Elle marqua une pause, puis reprit.
« J’ai ma lettre de démission rédigée dans mon bureau. Combien de fois je me suis dit qu’après mon rétablissement à l’infirmerie j’allais aller la chercher et la donner au général, et combien de fois je ne l’ai pas fait… On risque tellement de fois notre vie que je ne sais toujours pas pourquoi je continue.
-Vous ne devez pas vous torturer l’esprit pour ça.
-Pourquoi ? Ce n’est pas une décision facile vous savez.
-Je le sais. Mais rien ne vous empêche de ne plus partir en mission, ou de ne partir que quelques rares fois. Vous pouvez très bien privilégier votre travail de scientifique. Je ne pense pas que ça gênerait.
-Je sais, mais je ne sais pas pourquoi je ne le fais pas.
-Peut-être que vous aimez trop votre travail. Peut-être que vous savez que l’adrénaline vous manquerait. En même temps vous aurez toujours votre réacteur à naquada, et vous ne verrez plus ces têtes de serpents. A moins que… non…
-Quoi ?
-Ne me dites pas que vous restez juste pour tuer du serpent ? »
Elle lui envoya son plus beau sourire, puis elle redevint sérieuse.
« Il faut que je prenne une décision.
-Vous devriez surtout prendre des vacances. Ce serait bien pour vous comme pour votre fille.
-Oui, peut-être.
-Vous pourriez venir dans le Minnesota…
-Vous n’en démordez pas.
-Je persévère. Croyez-moi, il faut avoir de l’espoir avec vous. En 7 ans, vous aviez toujours quelque chose d’autre à faire le week-end ou pour les vacances. Remarquez, maintenant je comprends pourquoi. »

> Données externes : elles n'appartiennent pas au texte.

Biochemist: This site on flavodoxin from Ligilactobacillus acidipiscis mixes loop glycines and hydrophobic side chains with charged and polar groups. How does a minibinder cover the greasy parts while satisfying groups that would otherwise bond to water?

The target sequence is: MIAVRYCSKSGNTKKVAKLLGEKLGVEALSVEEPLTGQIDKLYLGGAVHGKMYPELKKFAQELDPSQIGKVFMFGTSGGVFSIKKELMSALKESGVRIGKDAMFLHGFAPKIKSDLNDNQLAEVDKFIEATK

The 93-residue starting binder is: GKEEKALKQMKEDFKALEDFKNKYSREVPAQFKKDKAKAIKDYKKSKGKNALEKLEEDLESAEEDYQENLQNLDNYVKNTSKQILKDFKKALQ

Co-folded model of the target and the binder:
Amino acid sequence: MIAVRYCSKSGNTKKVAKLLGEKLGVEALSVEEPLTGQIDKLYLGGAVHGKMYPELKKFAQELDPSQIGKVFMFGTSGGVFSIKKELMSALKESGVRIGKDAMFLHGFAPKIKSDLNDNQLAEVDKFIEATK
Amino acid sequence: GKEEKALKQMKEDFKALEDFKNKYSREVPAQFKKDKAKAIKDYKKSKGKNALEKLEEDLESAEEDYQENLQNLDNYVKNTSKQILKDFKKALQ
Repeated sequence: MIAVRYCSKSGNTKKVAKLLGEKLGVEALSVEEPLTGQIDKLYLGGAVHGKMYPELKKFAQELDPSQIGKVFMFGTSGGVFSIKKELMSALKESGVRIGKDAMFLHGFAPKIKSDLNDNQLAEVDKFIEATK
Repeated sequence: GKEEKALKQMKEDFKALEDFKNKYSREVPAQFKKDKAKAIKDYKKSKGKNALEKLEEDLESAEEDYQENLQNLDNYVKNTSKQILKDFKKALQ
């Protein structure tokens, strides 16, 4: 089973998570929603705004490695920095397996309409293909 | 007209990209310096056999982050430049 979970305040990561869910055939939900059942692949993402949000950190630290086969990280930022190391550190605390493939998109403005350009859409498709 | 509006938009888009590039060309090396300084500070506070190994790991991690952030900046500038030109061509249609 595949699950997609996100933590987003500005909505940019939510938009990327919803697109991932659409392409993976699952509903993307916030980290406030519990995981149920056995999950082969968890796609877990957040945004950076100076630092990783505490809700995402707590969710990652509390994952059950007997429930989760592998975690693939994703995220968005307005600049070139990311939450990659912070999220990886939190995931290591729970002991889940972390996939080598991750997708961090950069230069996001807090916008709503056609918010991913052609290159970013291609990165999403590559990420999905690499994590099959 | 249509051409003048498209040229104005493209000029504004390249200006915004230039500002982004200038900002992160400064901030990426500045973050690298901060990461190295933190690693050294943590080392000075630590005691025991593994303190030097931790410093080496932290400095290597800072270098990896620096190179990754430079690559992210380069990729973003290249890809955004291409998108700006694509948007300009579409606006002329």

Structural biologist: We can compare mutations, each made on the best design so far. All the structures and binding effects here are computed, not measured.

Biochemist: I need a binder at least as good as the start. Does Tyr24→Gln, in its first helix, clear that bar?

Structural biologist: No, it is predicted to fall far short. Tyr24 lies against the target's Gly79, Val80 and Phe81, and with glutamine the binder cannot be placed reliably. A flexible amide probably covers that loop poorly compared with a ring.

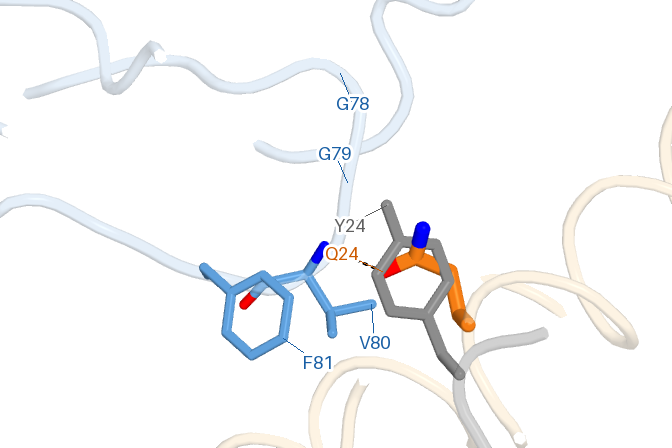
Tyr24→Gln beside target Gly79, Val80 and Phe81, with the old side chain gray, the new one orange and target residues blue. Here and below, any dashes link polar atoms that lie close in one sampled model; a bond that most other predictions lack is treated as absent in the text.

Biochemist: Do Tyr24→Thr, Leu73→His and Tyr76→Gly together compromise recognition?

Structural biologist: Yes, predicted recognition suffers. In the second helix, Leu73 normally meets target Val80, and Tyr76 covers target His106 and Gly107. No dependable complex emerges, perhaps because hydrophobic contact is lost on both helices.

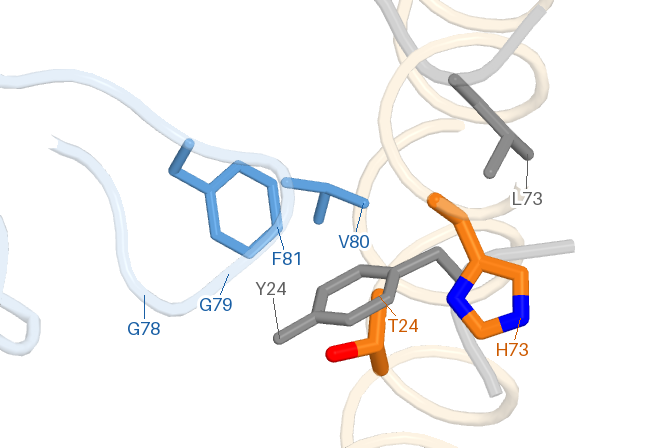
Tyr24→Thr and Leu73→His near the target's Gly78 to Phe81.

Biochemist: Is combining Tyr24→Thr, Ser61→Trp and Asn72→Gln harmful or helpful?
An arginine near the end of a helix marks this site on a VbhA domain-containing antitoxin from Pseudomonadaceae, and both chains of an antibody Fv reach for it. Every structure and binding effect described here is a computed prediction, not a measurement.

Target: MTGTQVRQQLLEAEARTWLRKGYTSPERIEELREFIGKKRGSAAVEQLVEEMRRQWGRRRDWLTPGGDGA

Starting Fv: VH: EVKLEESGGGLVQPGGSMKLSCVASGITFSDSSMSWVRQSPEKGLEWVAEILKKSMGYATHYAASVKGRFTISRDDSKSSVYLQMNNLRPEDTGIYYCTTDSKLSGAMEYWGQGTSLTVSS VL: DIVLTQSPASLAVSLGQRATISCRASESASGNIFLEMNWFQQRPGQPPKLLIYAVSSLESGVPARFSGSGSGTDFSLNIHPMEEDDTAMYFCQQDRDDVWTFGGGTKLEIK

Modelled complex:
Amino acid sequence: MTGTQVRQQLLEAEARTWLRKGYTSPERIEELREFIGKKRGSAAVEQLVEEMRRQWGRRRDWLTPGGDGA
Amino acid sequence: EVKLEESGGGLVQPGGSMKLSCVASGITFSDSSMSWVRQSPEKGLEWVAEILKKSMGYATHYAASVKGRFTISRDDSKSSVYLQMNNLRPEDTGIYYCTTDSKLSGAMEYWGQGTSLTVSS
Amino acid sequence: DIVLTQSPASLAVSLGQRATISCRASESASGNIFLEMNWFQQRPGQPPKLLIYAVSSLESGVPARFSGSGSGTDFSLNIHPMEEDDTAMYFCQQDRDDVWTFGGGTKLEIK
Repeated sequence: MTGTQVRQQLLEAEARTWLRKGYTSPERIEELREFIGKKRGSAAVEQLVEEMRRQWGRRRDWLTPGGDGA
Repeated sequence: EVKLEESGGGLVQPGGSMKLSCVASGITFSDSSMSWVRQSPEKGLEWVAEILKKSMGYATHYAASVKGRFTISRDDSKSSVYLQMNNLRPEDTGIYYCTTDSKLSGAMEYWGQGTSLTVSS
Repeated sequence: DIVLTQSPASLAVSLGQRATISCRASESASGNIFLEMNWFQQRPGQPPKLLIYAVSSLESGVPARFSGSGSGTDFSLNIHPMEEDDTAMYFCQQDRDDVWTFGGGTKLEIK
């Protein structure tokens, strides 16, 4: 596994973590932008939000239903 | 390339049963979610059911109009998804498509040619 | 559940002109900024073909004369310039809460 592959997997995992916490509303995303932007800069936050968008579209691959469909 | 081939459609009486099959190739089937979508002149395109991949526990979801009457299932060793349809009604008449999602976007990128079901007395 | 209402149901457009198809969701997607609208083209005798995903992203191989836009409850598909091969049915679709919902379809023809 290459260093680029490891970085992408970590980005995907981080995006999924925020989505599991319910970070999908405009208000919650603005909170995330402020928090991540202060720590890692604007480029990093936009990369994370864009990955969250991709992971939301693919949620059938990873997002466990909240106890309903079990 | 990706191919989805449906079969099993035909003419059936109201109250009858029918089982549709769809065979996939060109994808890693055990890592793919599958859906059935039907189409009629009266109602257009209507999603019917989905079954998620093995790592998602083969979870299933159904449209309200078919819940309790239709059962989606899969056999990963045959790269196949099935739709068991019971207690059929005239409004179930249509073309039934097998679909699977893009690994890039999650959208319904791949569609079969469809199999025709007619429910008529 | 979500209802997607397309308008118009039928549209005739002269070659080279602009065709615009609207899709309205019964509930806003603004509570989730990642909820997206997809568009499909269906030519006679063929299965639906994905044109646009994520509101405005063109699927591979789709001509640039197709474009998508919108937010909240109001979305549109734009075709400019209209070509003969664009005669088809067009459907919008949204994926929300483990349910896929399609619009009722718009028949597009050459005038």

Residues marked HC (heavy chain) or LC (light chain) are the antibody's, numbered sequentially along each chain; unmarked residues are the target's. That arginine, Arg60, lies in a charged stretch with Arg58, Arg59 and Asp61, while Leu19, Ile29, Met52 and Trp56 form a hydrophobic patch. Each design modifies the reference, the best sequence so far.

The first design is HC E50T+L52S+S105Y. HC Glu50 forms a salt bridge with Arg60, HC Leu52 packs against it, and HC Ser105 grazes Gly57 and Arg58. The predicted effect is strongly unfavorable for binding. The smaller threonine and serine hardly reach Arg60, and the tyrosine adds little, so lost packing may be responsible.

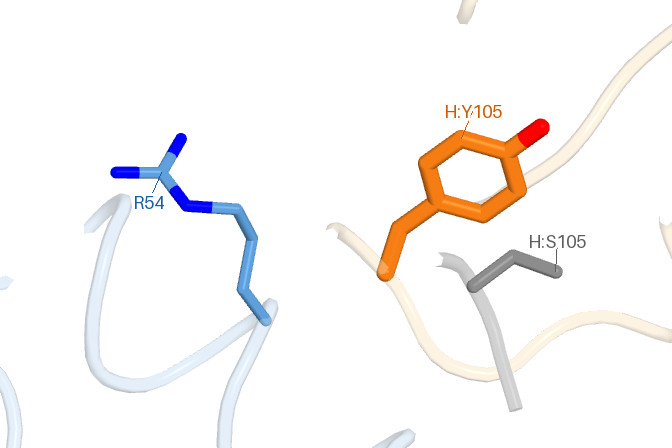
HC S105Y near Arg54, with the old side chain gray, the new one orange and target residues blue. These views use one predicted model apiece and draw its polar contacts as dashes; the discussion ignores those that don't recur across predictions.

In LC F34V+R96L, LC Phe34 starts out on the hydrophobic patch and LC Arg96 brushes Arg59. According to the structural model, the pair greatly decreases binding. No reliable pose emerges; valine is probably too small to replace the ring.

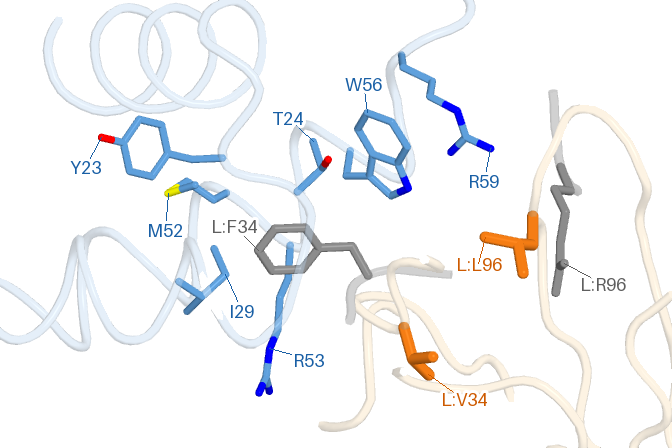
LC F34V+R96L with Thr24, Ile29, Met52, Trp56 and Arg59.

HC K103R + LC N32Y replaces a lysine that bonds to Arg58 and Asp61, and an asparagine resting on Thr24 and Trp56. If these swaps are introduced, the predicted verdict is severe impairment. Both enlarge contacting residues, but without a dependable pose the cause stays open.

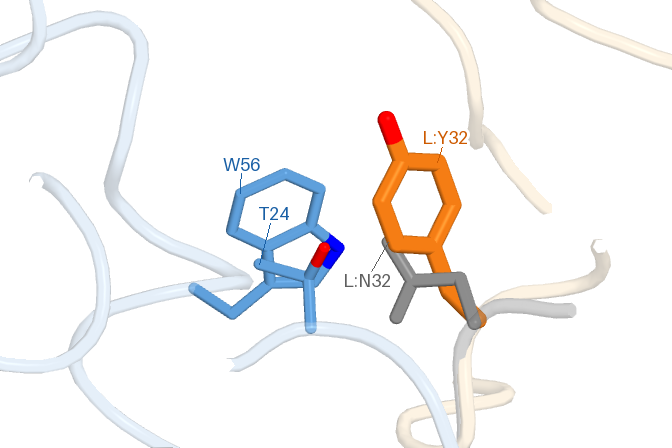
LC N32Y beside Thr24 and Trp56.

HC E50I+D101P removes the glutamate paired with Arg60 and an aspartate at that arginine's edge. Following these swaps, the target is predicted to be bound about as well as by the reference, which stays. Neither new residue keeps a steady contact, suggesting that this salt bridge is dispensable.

Elle lui adressa un faible sourire. Ils s’assirent sur un banc au milieu du parc. La lumière de la lune était cachée par un voile de nuage et le sol reflétait les ombres étranges des arbres.
« J’espère qu’un jour vous viendrez.
-Vous savez, ce n’est pas que je ne voulais pas venir. Malgré mon métier, malgré le fait que je suis militaire, je crois que j’ai un peu… peur.
-Peur ?
-Oui. J’ai peur de vous découvrir. J’ai peur de découvrir ce qui se cache sous votre carapace d’humoriste. C’est peut-être bête, mais de devoir vous connaître en un week-end me donne une sensation bizarre. On a toujours eu des rapports amicaux, sans vraiment connaître nos goûts ni notre histoire personnelle, alors devoir amasser des tas de renseignements sur vous me gêne un peu.
-On n’est pas obligé de tout se dire. On peut partir en tant qu’amis, que collègues de travail, et au fur et à mesure se trouver d’autres points communs que la porte des étoiles, les goa’ulds et la torture qu’on a endurée. On peut se voir plusieurs week-ends.
-Vous essayez d’avoir plusieurs rendez-vous.
-C’est vrai, je l’admets. Mais je pense que ça ne nous ferait pas de mal de se découvrir un peu en dehors du cadre du travail.
-Si vous voulez vous pourrez revenir à la maison demain comme ça Myriam et moi pourront faire plus ample connaissance avec vous.
-C’est un bon début. »
Ils parlèrent encore quelque minutes, puis Jack s’en alla. Il se posait des questions. Tout avait été tellement vite et tout était en même temps si long.
Il aimait comparer Sam à la lune. Il avait toujours l’impression de pouvoir la toucher rien qu’en étirant son bras et en tendant la main. Mais en réalité, il ne pouvait pas, parce qu’elle était trop loin, trop belle aussi.
C’était ça la réalité, la triste réalité. Il vivait la tête dans les étoiles, voyageait dans bon nombre de galaxies, et même sur la Terre ferme il était loin d’elle. C’était tellement absurde.
Il fallait que ça change, pour elle, pour lui.
Aller chez elle était un bon début, peut-être qu’ils en profiteraient pour mieux se connaître. Il allait l’aimer encore plus, il en était sûr.
Elle était soulagée qu’il s’en aille, cette situation la gênait. Ils s’étaient un peu rapprochés, et demain allait être un autre jour. Meilleur certainement.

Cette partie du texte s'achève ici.